What to work on = In the entries that follow, repeat exactly the lines from the one that has "The variant carrying" through the one that has "E15D beside target Lys4, Leu5 and Lys6.", but omit pictures.

<<<<

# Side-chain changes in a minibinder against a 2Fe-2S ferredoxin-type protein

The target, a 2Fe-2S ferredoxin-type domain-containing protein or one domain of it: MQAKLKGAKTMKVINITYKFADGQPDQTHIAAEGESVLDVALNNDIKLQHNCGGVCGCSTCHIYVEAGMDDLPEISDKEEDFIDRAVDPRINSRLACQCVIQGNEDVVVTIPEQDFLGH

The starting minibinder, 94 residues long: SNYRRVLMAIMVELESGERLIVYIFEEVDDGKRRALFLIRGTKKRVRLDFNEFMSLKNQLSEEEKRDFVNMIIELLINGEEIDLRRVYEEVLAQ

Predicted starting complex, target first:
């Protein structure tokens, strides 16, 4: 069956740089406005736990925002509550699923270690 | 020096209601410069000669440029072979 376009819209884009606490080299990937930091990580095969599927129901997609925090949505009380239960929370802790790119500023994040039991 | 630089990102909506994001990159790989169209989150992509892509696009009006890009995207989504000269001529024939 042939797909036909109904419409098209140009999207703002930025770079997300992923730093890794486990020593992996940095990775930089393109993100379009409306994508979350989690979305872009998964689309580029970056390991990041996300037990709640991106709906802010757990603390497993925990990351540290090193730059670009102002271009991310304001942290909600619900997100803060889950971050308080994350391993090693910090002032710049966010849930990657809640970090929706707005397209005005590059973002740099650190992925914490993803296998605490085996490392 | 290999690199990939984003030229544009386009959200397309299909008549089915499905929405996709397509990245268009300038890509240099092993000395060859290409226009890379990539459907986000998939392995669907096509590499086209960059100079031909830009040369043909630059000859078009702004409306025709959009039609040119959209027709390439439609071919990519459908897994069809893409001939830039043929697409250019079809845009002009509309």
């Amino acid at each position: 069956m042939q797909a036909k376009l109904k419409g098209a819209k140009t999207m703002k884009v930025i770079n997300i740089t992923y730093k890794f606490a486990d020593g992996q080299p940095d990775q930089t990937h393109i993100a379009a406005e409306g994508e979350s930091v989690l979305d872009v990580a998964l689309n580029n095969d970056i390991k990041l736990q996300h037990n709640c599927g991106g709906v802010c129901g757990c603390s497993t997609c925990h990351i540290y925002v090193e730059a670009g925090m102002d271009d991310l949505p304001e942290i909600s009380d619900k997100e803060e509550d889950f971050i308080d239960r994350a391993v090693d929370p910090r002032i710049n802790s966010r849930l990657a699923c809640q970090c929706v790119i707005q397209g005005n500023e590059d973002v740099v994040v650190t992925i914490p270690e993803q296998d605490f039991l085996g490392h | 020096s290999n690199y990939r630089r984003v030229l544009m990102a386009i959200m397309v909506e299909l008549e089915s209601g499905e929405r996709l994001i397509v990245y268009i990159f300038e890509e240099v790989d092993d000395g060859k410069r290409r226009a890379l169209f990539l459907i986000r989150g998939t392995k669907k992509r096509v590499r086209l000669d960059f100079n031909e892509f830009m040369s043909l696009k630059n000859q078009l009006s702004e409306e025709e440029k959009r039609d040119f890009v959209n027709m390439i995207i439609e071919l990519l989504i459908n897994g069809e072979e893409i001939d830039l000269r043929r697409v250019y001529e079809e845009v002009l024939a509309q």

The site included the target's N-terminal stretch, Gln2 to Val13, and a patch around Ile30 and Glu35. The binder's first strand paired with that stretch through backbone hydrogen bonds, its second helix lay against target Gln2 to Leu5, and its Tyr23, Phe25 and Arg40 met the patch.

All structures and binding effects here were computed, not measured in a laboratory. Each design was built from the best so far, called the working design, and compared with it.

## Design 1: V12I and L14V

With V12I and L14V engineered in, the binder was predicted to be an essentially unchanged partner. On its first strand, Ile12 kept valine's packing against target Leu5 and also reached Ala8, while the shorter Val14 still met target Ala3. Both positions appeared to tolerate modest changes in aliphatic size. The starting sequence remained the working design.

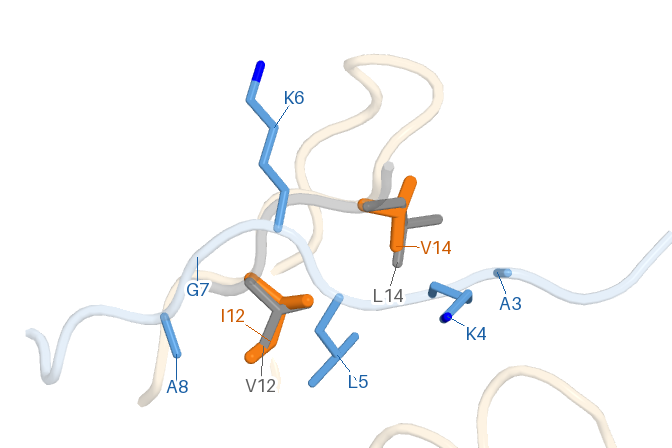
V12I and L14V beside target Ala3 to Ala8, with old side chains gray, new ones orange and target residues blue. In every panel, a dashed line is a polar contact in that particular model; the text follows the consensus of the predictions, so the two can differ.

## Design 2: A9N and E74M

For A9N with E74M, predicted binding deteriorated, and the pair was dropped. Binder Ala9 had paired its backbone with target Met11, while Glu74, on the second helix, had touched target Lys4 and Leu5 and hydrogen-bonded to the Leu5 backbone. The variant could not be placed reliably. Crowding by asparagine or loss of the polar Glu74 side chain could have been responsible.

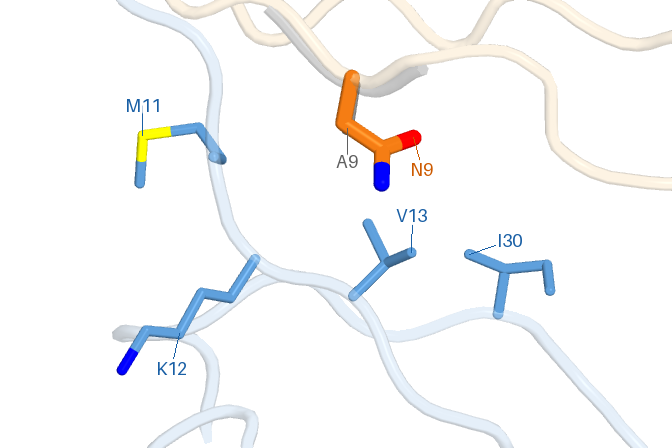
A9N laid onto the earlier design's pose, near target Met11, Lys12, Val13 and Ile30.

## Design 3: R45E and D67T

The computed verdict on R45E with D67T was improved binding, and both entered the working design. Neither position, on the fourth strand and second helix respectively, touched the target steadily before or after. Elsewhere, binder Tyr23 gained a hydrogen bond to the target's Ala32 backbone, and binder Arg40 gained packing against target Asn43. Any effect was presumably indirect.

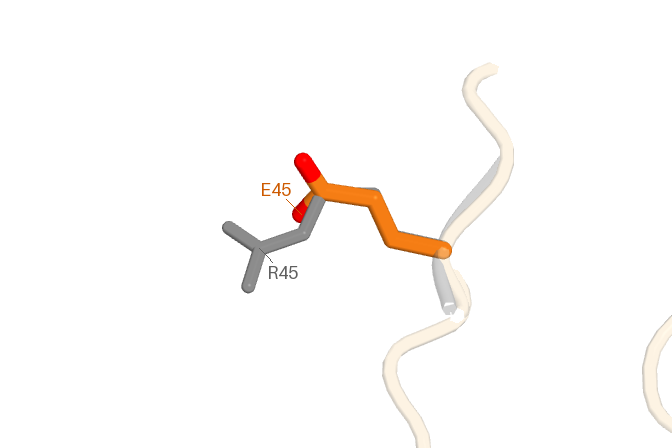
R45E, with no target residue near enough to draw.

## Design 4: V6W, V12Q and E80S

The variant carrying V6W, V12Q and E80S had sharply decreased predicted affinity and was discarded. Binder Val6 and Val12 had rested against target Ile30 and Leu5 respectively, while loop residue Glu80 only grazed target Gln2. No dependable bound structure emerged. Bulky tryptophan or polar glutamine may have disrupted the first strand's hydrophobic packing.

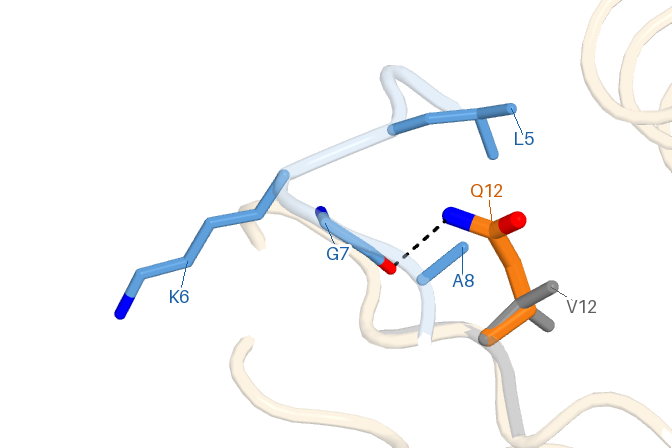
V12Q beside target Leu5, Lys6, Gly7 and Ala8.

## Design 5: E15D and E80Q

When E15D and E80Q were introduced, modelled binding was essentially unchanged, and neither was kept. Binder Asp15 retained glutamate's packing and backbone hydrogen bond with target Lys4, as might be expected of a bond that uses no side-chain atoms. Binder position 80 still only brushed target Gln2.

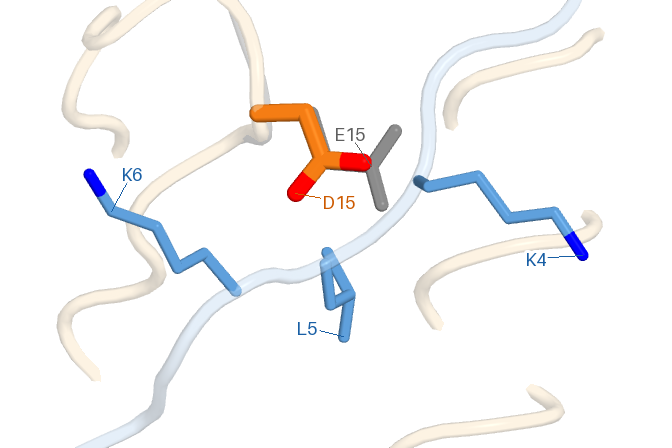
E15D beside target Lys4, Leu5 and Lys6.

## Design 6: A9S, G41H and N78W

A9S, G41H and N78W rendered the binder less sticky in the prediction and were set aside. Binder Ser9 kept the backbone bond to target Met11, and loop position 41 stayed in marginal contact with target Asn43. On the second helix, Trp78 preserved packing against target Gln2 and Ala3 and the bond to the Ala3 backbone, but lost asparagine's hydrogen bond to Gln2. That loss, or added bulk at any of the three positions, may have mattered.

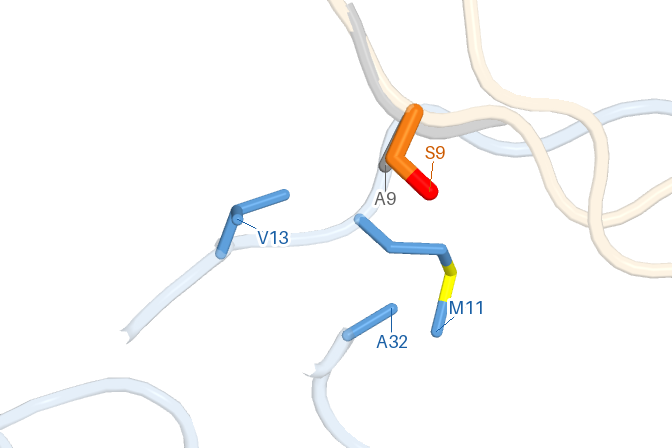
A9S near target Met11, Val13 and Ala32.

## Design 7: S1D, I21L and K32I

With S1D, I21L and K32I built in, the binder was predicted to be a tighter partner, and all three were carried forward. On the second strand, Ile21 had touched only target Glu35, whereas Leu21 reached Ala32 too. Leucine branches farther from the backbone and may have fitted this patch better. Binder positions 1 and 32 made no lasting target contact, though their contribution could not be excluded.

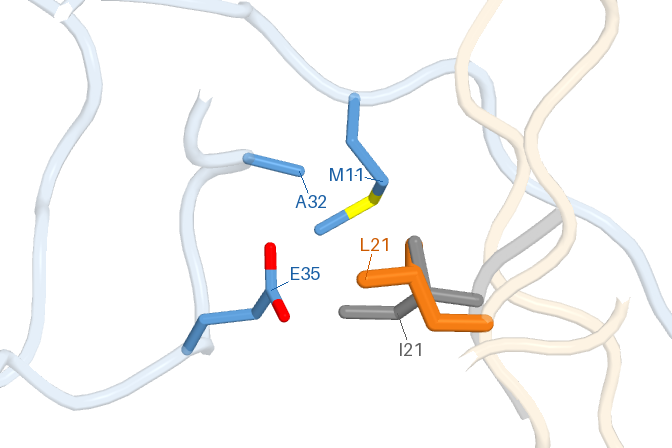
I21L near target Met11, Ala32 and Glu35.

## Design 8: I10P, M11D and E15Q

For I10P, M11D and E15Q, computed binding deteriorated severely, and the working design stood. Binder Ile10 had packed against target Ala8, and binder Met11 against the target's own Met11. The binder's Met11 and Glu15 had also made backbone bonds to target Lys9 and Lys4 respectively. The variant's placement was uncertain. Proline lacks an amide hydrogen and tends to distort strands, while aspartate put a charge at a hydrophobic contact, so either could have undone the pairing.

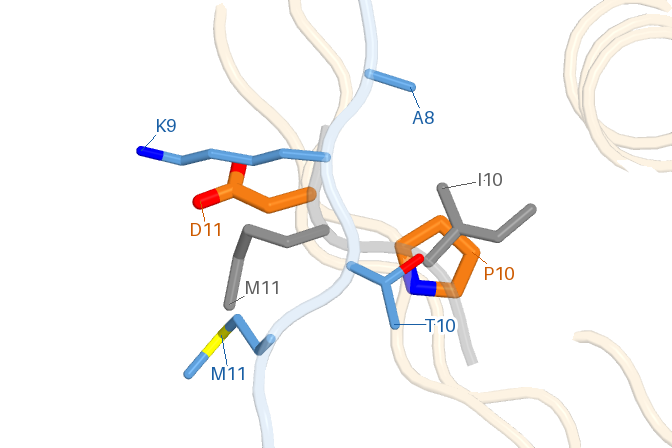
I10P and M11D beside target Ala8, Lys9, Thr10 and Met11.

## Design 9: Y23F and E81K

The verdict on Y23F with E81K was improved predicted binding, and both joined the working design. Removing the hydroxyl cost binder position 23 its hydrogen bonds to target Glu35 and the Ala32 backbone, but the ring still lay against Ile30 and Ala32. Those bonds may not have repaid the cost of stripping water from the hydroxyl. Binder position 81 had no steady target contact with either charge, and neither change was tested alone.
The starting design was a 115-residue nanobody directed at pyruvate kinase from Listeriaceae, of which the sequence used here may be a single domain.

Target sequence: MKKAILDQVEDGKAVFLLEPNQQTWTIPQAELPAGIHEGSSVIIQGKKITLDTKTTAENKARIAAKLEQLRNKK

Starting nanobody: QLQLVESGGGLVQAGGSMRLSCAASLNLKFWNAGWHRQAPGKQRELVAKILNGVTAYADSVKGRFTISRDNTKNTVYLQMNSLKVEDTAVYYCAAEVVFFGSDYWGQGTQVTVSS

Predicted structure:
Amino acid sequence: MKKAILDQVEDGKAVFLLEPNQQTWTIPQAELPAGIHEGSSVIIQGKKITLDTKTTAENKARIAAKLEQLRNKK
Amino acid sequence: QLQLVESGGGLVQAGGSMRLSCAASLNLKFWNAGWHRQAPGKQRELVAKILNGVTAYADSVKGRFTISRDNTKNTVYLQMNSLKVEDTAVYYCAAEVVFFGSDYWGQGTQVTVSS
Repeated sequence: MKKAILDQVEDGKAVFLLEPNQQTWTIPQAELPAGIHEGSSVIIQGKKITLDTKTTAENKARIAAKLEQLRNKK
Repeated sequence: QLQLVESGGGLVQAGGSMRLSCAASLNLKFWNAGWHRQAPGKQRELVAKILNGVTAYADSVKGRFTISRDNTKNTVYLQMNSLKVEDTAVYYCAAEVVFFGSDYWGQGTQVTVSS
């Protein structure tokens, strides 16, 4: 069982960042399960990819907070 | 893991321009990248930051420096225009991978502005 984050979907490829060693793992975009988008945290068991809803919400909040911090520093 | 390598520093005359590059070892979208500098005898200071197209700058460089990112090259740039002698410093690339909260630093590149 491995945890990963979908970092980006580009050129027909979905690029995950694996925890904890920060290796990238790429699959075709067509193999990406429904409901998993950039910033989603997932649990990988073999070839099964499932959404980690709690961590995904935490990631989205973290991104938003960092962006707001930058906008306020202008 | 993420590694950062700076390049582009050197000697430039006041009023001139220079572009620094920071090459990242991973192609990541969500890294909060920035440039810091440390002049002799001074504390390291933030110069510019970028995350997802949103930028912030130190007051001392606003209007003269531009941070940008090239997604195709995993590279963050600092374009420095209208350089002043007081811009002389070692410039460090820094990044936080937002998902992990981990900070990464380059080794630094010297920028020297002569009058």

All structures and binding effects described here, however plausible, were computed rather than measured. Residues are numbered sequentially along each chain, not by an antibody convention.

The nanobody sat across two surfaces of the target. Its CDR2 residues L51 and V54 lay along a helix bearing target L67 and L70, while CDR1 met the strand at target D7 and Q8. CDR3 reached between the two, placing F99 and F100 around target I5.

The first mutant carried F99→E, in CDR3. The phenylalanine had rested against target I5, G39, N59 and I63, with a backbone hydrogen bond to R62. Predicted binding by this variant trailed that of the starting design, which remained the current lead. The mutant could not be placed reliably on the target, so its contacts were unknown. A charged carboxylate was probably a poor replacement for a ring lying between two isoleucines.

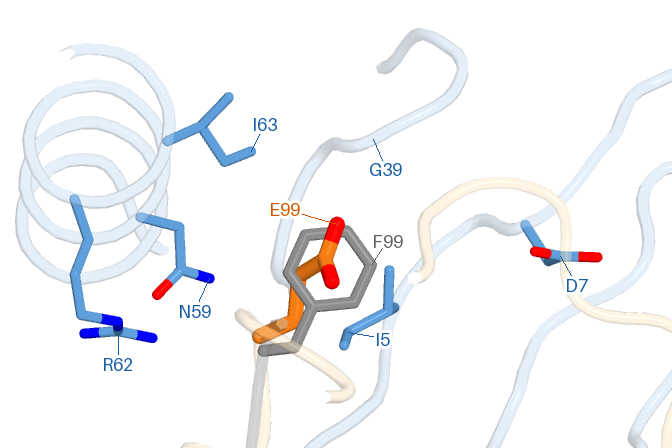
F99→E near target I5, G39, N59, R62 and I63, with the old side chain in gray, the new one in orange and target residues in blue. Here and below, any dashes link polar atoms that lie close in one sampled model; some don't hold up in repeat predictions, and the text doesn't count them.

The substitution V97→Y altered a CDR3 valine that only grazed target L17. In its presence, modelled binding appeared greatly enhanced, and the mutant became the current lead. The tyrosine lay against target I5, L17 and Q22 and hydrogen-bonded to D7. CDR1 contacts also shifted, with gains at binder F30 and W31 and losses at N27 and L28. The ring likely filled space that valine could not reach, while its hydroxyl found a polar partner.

>>>>

Response to the exercise =
The variant carrying V6W, V12Q and E80S had sharply decreased predicted affinity and was discarded. Binder Val6 and Val12 had rested against target Ile30 and Leu5 respectively, while loop residue Glu80 only grazed target Gln2. No dependable bound structure emerged. Bulky tryptophan or polar glutamine may have disrupted the first strand's hydrophobic packing.

V12Q beside target Leu5, Lys6, Gly7 and Ala8.

## Design 5: E15D and E80Q

When E15D and E80Q were introduced, modelled binding was essentially unchanged, and neither was kept. Binder Asp15 retained glutamate's packing and backbone hydrogen bond with target Lys4, as might be expected of a bond that uses no side-chain atoms. Binder position 80 still only brushed target Gln2.

E15D beside target Lys4, Leu5 and Lys6.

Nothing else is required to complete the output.